How Low Can We Go? Pixel Annotation for Semantic Segmentation
This addresses the high annotation cost problem for researchers and practitioners in computer vision, offering a method to significantly reduce labeling effort, though it is incremental as it builds on Active Learning and pseudo-labeling techniques.
The study tackled the problem of minimizing pixel annotation for semantic segmentation by using an Oracle with Active Learning, finding that less than 0.1% of pixels need annotation to achieve over 98% accuracy per image, and extended this to dataset-level annotation to reduce costs while matching full annotation performance.

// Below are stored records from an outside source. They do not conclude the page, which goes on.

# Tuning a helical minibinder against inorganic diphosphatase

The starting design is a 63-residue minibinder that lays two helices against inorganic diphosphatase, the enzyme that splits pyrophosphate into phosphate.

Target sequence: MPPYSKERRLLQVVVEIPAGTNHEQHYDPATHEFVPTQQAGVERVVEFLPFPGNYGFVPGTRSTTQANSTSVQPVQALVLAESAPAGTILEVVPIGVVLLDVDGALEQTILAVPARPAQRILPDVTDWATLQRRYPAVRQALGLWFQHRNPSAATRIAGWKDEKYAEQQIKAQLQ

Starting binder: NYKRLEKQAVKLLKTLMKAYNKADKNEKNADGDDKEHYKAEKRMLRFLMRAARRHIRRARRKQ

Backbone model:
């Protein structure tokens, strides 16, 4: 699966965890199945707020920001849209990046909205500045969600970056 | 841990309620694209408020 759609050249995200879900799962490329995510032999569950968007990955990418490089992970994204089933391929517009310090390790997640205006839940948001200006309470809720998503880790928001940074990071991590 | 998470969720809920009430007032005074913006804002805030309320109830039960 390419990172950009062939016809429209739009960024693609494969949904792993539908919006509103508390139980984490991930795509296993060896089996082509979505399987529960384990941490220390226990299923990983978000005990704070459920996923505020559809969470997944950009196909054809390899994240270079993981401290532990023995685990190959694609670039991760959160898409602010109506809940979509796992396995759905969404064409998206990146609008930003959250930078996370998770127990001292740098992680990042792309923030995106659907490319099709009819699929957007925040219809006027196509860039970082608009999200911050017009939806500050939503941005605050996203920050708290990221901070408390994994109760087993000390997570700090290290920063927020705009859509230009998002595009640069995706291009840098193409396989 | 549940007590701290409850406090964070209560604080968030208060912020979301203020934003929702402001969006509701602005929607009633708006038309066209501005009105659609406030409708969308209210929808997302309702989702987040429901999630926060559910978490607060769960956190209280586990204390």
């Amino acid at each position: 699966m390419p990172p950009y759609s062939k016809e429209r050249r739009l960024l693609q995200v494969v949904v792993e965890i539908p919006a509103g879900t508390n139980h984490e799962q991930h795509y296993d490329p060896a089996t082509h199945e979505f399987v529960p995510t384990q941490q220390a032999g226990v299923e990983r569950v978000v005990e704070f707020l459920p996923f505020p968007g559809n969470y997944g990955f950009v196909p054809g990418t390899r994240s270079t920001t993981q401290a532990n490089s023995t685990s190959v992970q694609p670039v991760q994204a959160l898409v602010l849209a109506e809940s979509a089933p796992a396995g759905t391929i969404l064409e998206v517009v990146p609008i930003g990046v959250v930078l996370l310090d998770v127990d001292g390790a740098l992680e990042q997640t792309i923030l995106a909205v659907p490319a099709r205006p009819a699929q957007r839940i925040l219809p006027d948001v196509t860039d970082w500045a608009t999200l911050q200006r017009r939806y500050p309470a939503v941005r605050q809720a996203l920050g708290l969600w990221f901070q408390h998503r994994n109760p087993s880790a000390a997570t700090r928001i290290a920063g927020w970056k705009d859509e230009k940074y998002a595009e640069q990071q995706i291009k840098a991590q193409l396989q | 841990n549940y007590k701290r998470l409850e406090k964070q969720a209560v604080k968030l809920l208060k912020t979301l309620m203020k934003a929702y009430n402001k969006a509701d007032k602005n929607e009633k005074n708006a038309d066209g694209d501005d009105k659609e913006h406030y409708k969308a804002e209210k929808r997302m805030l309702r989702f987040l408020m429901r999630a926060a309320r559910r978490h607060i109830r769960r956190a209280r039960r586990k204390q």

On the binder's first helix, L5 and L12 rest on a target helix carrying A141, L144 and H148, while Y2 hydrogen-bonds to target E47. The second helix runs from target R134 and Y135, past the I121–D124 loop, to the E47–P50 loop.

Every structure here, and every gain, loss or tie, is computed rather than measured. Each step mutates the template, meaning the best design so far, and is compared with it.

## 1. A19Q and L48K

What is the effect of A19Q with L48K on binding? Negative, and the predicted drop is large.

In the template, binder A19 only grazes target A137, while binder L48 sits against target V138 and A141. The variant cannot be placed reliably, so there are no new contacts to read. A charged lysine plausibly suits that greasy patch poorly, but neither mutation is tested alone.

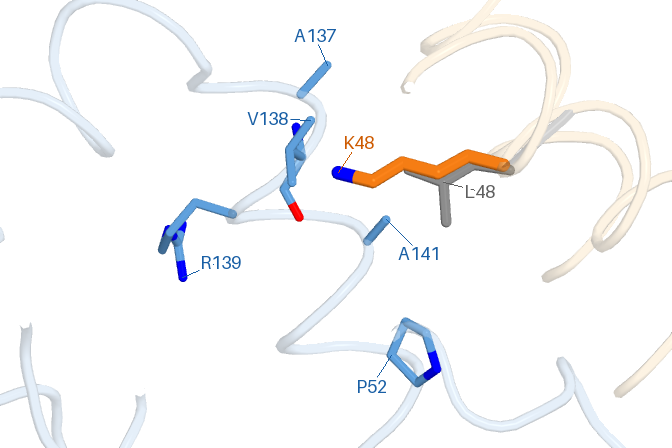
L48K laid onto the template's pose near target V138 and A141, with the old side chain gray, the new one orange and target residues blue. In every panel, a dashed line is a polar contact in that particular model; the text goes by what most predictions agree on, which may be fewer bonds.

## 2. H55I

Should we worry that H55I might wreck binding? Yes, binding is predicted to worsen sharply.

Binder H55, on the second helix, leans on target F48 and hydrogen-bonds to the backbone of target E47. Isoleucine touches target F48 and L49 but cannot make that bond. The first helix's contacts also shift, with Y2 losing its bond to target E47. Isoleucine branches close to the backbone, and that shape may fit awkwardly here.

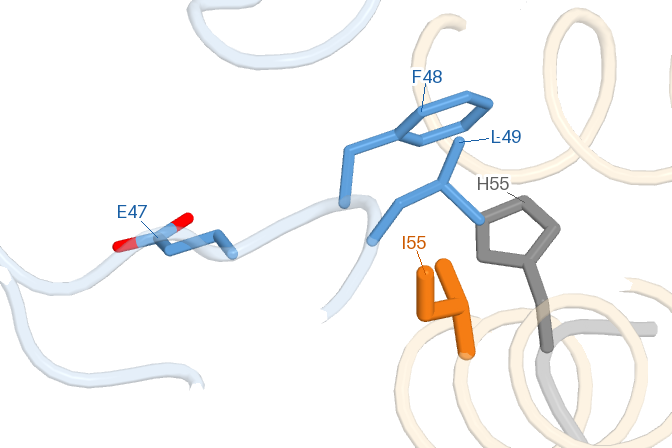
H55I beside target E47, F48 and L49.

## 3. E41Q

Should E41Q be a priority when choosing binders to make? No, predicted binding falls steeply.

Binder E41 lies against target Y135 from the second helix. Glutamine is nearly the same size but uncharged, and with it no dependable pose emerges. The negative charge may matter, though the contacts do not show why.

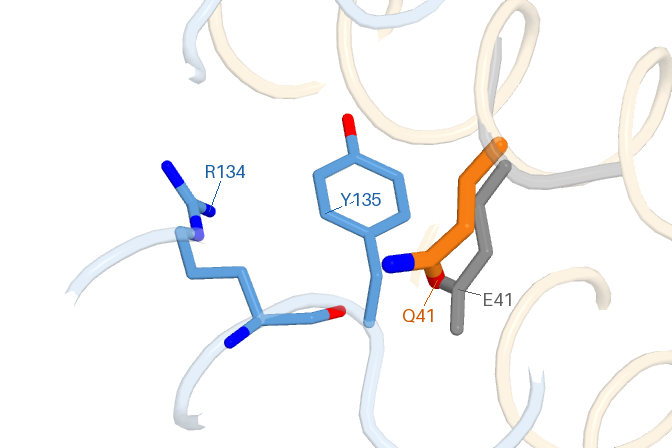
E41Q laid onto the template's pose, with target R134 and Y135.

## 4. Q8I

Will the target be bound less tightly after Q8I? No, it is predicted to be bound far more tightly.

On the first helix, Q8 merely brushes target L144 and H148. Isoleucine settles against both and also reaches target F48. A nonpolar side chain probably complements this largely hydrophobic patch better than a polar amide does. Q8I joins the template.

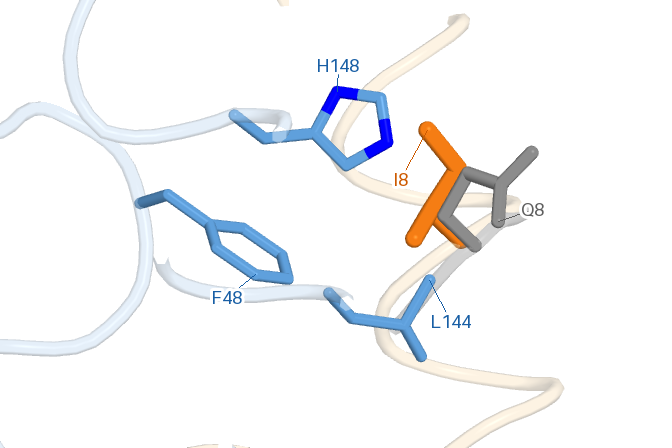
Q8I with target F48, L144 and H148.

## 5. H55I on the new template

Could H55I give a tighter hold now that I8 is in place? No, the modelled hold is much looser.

How many labeled pixels are needed to segment an image, without any prior knowledge? We conduct an experiment to answer this question. In our experiment, an Oracle is using Active Learning to train a network from scratch. The Oracle has access to the entire label map of the image, but the goal is to reveal as little pixel labels to the network as possible. We find that, on average, the Oracle needs to reveal (i.e., annotate) less than 0.1% of the pixels in order to train a network. The network can then label all pixels in the image at an accuracy of more than 98%. Based on this single-image-annotation experiment, we design an experiment to quickly annotate an entire data set. In the data set level experiment the Oracle trains a new network for each image from scratch. The network can then be used to create pseudo-labels, which are the network predicted labels of the unlabeled pixels, for the entire image. Only then, a data set level network is trained from scratch on all the pseudo-labeled images at once. We repeat both image level and data set level experiments on two, very different, real-world data sets, and find that it is possible to reach the performance of a fully annotated data set using a fraction of the annotation cost.